─── Data for this exercise
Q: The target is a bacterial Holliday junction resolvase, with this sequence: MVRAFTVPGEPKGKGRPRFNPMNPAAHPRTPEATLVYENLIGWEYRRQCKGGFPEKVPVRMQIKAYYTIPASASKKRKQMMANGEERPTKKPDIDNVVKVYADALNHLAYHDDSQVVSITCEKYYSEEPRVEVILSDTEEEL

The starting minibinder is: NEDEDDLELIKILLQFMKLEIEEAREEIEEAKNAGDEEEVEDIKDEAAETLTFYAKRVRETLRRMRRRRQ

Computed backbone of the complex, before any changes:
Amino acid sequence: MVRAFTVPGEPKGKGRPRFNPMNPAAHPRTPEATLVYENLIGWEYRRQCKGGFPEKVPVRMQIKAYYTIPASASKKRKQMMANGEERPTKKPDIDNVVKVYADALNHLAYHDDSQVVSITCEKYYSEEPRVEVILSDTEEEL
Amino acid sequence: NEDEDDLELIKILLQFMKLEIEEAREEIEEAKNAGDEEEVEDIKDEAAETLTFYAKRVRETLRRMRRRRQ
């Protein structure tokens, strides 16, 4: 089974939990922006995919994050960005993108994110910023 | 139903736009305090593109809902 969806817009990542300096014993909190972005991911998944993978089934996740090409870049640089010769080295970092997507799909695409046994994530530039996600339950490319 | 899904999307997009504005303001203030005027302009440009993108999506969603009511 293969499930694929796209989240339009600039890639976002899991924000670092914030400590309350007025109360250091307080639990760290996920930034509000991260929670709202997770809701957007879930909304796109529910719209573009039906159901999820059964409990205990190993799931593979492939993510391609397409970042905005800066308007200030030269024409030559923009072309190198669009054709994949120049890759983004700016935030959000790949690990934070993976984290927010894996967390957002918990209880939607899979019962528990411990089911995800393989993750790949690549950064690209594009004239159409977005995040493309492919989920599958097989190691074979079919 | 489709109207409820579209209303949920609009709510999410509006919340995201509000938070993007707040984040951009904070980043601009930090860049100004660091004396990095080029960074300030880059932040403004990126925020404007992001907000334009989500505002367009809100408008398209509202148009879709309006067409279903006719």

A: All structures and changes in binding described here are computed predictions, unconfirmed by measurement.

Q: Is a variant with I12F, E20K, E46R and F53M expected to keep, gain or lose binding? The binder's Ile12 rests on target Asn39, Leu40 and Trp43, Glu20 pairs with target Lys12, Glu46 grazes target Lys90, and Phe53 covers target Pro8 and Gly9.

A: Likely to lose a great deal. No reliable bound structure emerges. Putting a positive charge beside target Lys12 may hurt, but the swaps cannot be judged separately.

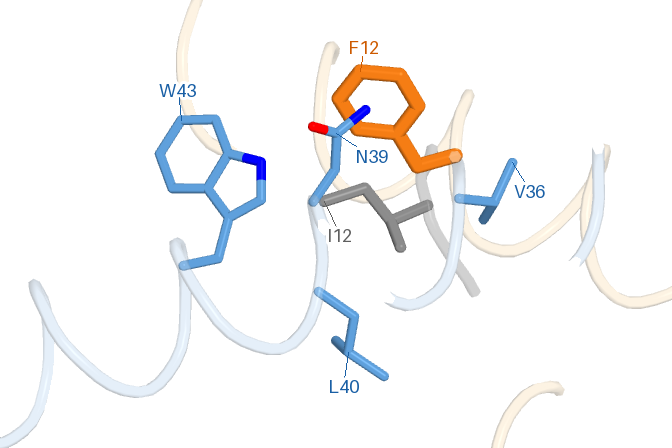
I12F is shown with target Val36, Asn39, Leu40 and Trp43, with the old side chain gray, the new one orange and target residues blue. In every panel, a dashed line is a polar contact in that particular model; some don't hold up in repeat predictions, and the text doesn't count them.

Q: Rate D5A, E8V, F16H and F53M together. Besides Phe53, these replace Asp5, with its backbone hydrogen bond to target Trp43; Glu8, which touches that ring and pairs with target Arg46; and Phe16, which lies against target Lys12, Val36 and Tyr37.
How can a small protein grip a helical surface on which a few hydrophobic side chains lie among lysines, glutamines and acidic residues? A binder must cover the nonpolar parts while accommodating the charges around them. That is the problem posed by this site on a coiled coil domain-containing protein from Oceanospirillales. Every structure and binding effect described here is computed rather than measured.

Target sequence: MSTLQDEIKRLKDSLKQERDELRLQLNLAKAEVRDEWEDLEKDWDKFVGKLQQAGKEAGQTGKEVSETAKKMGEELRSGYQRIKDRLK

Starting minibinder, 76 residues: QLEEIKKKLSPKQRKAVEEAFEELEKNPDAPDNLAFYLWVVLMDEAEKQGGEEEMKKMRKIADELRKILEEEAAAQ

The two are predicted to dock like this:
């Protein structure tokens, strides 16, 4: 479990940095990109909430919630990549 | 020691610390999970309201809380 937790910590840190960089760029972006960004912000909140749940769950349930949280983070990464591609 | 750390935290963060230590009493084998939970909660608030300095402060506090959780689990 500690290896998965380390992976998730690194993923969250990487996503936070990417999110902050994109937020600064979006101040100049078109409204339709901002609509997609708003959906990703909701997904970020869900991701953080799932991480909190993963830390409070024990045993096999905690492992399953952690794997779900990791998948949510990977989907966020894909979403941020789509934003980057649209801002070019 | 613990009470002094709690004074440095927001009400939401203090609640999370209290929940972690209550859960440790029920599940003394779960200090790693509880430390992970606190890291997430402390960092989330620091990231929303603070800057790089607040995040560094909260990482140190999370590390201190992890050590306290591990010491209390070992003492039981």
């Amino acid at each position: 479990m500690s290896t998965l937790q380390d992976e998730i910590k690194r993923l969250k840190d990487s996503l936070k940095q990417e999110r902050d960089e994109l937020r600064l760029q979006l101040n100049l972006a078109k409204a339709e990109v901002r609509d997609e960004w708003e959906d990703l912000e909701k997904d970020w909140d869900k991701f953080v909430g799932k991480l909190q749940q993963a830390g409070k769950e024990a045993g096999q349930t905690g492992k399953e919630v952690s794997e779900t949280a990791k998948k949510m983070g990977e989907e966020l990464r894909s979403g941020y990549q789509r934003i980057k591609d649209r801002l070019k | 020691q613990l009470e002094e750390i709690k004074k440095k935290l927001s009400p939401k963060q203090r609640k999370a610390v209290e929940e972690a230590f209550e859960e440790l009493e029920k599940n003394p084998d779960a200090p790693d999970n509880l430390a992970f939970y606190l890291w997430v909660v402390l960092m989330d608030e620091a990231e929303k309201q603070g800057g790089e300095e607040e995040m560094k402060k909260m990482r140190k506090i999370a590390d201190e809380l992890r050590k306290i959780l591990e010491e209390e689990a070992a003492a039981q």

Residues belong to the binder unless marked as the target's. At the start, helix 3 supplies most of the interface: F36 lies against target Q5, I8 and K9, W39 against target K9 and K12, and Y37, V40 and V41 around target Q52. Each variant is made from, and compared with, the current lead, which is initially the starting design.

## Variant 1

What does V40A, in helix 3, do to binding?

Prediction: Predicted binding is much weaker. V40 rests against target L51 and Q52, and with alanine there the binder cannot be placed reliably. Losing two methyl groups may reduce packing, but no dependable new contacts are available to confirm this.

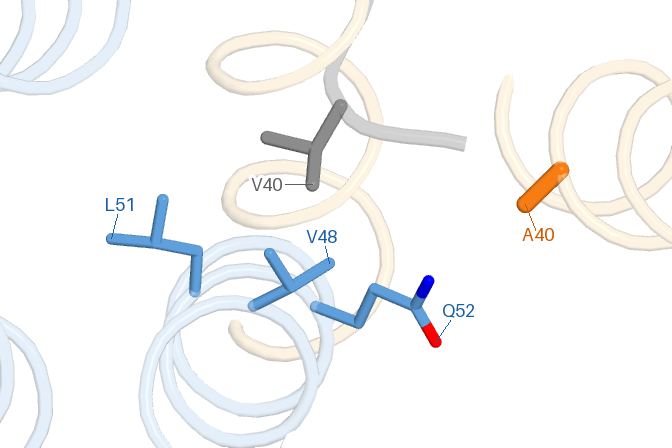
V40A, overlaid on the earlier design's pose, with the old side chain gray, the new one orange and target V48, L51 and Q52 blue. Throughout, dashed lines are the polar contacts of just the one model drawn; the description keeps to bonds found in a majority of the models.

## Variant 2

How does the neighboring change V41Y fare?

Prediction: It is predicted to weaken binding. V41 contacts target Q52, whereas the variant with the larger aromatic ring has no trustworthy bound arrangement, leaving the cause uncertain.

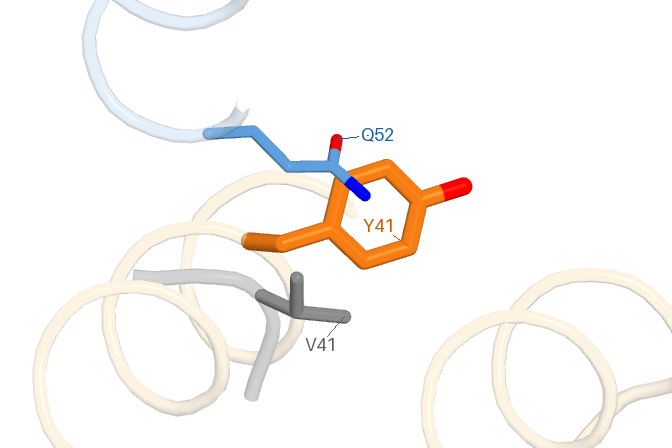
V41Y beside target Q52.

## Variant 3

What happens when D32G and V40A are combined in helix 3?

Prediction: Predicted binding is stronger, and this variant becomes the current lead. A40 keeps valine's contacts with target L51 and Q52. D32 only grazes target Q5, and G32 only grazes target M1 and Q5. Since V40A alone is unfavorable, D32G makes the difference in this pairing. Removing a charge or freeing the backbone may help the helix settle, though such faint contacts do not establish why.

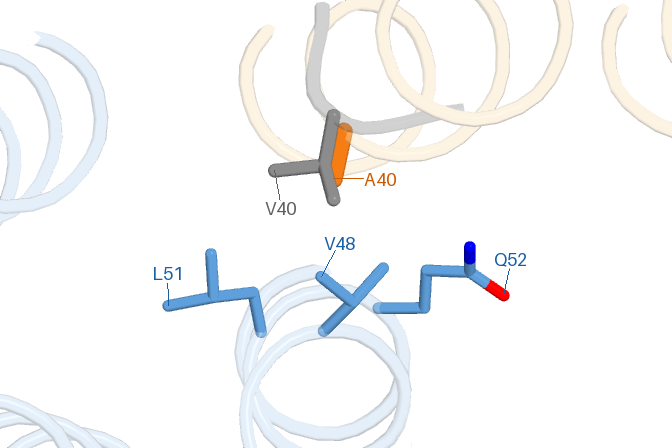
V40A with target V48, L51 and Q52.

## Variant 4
──────
=== Work to complete ===
Above are some records; copy exactly the lines from the one with "A: All structures" through the one with "Q: Is a variant", both included, and no others.

=== Answer to the exercise ===
A: All structures and changes in binding described here are computed predictions, unconfirmed by measurement.

Q: Is a variant with I12F, E20K, E46R and F53M expected to keep, gain or lose binding? The binder's Ile12 rests on target Asn39, Leu40 and Trp43, Glu20 pairs with target Lys12, Glu46 grazes target Lys90, and Phe53 covers target Pro8 and Gly9.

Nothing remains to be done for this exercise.